[Source material — start]

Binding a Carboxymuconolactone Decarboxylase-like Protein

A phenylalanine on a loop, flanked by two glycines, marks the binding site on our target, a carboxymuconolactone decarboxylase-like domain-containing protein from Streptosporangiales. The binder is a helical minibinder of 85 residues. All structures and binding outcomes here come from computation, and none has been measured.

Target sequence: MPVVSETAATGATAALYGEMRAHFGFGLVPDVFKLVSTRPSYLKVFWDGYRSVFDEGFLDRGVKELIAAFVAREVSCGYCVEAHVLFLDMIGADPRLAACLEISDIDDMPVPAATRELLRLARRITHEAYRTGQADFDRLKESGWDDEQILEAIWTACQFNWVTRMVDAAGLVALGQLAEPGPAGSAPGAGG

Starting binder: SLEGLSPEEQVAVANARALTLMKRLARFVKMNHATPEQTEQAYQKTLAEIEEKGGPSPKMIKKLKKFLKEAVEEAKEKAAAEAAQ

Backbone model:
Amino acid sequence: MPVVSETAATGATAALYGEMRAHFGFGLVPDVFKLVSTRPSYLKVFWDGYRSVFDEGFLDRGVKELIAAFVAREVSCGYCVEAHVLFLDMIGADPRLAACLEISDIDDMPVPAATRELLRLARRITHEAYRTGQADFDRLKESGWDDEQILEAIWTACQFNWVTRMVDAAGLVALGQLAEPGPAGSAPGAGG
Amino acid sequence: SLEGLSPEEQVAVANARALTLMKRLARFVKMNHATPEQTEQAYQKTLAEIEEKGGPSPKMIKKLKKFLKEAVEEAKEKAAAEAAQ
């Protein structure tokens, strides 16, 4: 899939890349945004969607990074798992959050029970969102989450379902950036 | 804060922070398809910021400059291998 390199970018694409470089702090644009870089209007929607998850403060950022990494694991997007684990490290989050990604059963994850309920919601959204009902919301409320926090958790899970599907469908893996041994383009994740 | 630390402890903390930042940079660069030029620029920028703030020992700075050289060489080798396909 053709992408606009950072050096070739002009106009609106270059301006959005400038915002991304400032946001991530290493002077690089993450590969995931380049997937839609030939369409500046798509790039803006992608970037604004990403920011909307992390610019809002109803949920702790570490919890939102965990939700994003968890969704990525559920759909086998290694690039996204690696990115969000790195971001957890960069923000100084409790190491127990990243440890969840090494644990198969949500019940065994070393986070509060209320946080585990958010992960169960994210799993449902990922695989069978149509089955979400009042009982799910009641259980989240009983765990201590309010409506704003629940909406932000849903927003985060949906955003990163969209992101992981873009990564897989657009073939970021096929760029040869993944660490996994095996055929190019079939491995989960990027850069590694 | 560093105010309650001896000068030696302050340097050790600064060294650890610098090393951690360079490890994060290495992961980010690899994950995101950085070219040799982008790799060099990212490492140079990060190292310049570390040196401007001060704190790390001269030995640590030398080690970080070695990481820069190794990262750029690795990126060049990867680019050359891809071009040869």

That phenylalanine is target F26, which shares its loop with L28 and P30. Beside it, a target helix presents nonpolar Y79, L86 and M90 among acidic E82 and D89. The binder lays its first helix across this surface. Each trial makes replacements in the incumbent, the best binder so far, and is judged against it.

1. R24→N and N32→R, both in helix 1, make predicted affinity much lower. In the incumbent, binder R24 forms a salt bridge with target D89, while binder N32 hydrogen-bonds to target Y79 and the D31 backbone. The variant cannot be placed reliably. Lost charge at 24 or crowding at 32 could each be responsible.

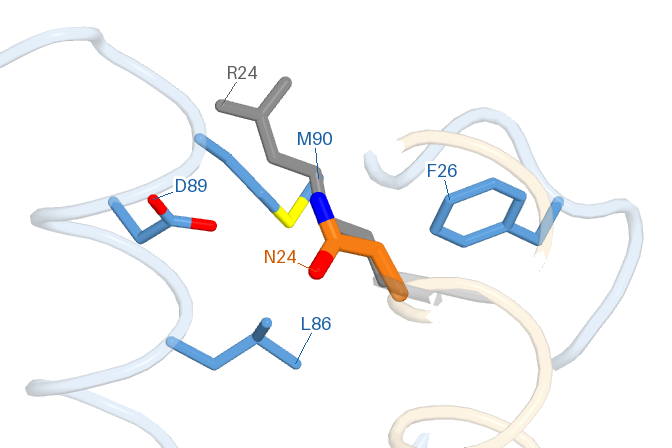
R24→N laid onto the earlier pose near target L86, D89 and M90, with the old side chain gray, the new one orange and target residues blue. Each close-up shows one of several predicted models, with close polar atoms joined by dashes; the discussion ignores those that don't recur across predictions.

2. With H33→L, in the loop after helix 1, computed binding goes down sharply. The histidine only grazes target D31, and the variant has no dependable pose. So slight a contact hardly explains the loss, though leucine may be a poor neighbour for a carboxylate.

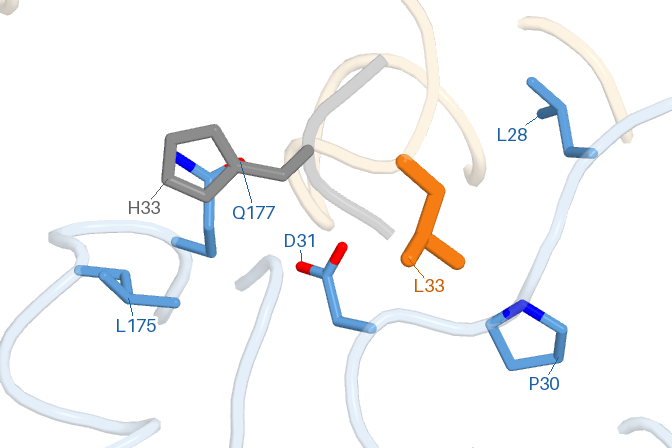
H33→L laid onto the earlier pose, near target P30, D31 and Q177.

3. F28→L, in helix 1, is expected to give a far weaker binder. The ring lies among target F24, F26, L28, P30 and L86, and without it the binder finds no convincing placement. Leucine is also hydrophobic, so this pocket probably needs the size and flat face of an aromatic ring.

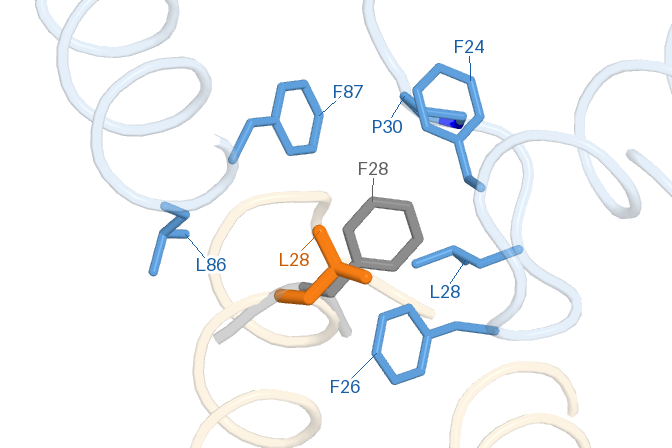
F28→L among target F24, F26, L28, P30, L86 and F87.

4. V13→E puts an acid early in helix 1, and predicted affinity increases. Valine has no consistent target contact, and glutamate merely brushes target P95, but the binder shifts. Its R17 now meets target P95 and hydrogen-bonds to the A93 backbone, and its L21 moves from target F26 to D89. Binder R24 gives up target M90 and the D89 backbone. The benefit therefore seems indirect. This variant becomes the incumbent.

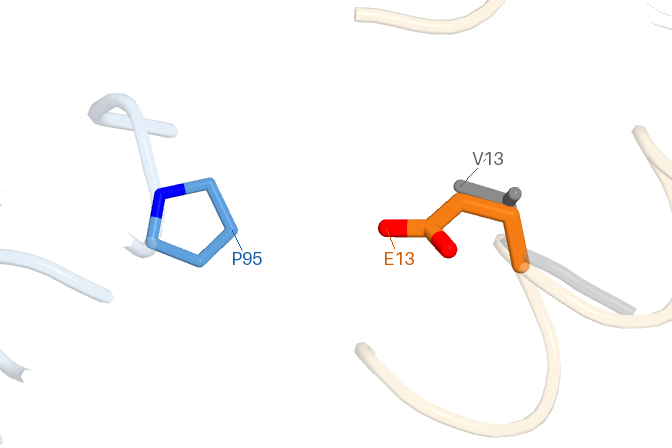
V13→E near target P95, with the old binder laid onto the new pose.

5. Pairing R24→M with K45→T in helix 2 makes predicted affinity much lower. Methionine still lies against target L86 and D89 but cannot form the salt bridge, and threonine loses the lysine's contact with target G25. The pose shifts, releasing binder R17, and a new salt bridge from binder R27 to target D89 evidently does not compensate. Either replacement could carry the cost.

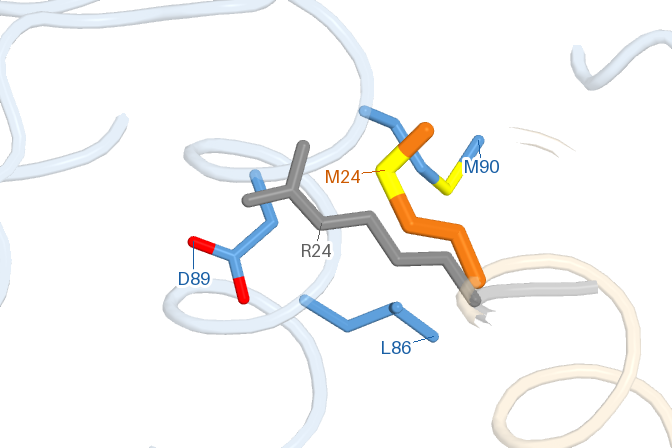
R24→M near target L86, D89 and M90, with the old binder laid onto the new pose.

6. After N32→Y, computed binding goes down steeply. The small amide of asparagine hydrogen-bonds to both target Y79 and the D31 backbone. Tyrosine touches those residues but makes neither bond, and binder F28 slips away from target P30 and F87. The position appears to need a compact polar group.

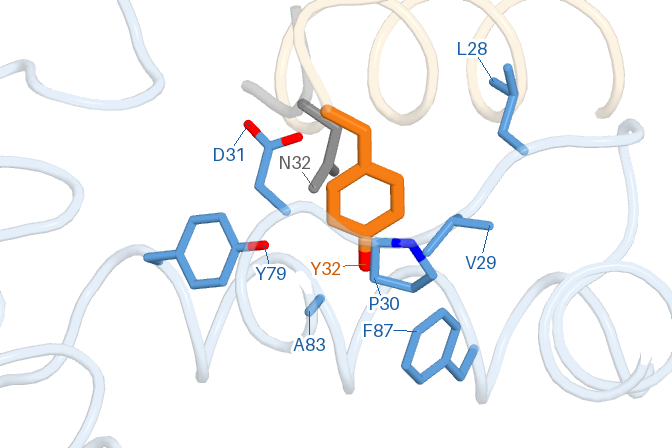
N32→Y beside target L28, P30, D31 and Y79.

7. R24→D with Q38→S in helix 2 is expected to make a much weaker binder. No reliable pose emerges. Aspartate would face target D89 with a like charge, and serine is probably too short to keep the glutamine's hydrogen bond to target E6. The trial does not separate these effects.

[Source material — finish]

From the records above, pick out and copy each line holding the word "phenylalanine".

A phenylalanine on a loop, flanked by two glycines, marks the binding site on our target, a carboxymuconolactone decarboxylase-like domain-containing protein from Streptosporangiales. The binder is a helical minibinder of 85 residues. All structures and binding outcomes here come from computation, and none has been measured.
That phenylalanine is target F26, which shares its loop with L28 and P30. Beside it, a target helix presents nonpolar Y79, L86 and M90 among acidic E82 and D89. The binder lays its first helix across this surface. Each trial makes replacements in the incumbent, the best binder so far, and is judged against it.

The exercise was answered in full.